Gold standard was defined from:

  • Histology: (a) for adrenocortical tumours, malignant tumours was based on a Weiss score for ACCs ≥ 3; (b) for oncocytomas, malignant was based on Bisceglia scoring system: the existence of at least one major criterion defines a malignant oncocytoma. Oncocytomas with uncertain malignant potential (borderline) defined by one to four minor criteria were classified as benign.

  • For nonoperated adrenal masses: lesions were classified as benign by a multidisciplinary staff based on imaging features on CT and CT follow-up (≥6 months). Stable disease was assumed when the mass remained stable or had minimal increase in size (<15%) of the tumour diameter on the last CT.

Statistical Analysis

Statistical analysis was performed using IBM SPSS Statistics version 20 (IBM SPSS Inc). Continuous variables are expressed as means ± SD or medians with range (min, max), and categorical variables are reported as count and percentages. All the tests were two-sided. Statistical significance was defined as P < .05.

Two different populations were defined: all the cases and the subgroup of adrenocortical tumours.
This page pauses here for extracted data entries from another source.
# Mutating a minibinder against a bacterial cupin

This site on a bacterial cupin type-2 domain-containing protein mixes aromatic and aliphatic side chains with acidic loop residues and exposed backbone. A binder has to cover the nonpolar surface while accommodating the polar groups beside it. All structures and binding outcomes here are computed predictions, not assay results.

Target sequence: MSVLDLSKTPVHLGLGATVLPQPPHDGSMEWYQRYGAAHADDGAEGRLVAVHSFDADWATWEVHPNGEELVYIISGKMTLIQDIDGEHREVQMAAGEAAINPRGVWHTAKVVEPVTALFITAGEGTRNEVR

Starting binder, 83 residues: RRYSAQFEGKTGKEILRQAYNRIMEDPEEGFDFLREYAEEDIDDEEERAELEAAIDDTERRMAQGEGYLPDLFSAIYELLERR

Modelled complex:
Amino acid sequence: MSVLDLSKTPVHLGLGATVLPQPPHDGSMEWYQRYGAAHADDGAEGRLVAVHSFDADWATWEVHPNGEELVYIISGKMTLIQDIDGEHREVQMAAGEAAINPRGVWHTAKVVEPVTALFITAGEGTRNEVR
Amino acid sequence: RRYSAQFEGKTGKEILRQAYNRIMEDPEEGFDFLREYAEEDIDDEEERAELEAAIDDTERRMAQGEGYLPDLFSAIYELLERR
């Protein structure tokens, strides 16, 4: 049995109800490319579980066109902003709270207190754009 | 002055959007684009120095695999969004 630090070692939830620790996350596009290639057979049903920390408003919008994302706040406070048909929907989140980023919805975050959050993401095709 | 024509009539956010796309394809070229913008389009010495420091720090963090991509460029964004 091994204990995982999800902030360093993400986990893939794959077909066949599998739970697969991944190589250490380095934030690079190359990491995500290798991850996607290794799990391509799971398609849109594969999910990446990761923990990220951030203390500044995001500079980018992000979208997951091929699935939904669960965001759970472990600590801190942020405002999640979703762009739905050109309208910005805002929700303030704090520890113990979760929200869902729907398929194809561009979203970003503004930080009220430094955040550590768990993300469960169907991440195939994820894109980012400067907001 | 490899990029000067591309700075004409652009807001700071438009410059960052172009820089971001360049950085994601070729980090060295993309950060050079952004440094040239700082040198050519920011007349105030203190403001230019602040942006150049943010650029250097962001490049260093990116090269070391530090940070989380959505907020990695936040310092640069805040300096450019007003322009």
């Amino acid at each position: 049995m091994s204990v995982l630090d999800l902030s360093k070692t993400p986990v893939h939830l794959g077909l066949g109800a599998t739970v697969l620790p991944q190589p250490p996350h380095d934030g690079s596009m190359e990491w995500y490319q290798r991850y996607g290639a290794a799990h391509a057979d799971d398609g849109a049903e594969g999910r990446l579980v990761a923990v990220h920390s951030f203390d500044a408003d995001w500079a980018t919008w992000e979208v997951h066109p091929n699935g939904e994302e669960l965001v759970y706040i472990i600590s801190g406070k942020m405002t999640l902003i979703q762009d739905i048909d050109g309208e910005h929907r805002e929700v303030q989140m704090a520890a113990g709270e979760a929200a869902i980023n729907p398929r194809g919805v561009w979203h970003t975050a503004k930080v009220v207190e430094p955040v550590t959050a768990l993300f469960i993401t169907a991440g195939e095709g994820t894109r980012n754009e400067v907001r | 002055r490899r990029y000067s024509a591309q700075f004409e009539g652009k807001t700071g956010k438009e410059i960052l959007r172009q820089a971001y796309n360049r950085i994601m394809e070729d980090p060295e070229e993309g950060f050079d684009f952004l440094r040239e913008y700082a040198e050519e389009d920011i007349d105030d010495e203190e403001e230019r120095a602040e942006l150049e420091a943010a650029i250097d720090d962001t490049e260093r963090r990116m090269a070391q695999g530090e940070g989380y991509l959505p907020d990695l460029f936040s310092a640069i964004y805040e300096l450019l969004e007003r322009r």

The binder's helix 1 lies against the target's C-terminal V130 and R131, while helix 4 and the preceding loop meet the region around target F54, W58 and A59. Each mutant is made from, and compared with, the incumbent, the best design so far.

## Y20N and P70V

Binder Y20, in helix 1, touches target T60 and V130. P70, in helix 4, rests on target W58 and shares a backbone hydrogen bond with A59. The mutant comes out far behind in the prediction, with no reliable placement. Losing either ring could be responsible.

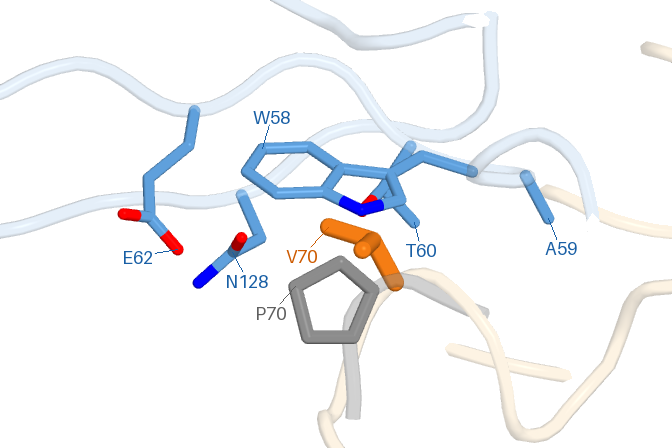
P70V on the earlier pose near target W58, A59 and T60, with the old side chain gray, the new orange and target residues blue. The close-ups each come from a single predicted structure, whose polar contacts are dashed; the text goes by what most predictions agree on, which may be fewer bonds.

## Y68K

For each population, comparisons of imaging findings between two groups, benign and malignant masses, were performed using Student t test or Mann-Whitney U for continuous variables and chi-Square test (or Fisher's exact test, as appropriate) for qualitative variables.

First, a prediction model was built from a prospective cohort (training cohort) using a logistic regression model including 2 parameters: the tumour SUVmax: liver SUVmax uptake ratio and the tumour diameter. To quantify the discrimination performance of the model, the area under the receiver operating characteristic (AUC) curve was measured. Calibration plots were used to assess the calibration of this model, accompanied with a Hosmer-Lemeshow.

The prospective training cohort consisted of 87 patients from 8 French university hospitals and has been previously described.[10] In the training cohort, among the 87 masses, 72 were classified as benign and 15 as malignant. Briefly, histology was obtained in 64 patients and identified 15 malignant tumours (11 ACCs, one metastasis from lung carcinoma, two leiomyosarcomas, one liposarcoma); 47 benign tumours including 34 ACAs and two oncocytomas with uncertain malignant potential. The remaining 23 cases remained stable on 12 months follow-up CT and were therefore considered as benign lesions.

Second, the performance of the model was tested on an independent cohort (validation cohort). The logistic regression formula from the initial cohort was applied to the validation cohort, and the probability for each patient was calculated. To quantify the discrimination performance of the model, the AUC was measured. Calibration plots were used to assess the calibration of this model, accompanied with a Hosmer-Lemeshow chi-square test. The cut-off points were calculated from the ROC curves that maximized both sensitivity (Se) and specificity (Sp). NPV, PPV and accuracy were provided with their 95% confidence intervals.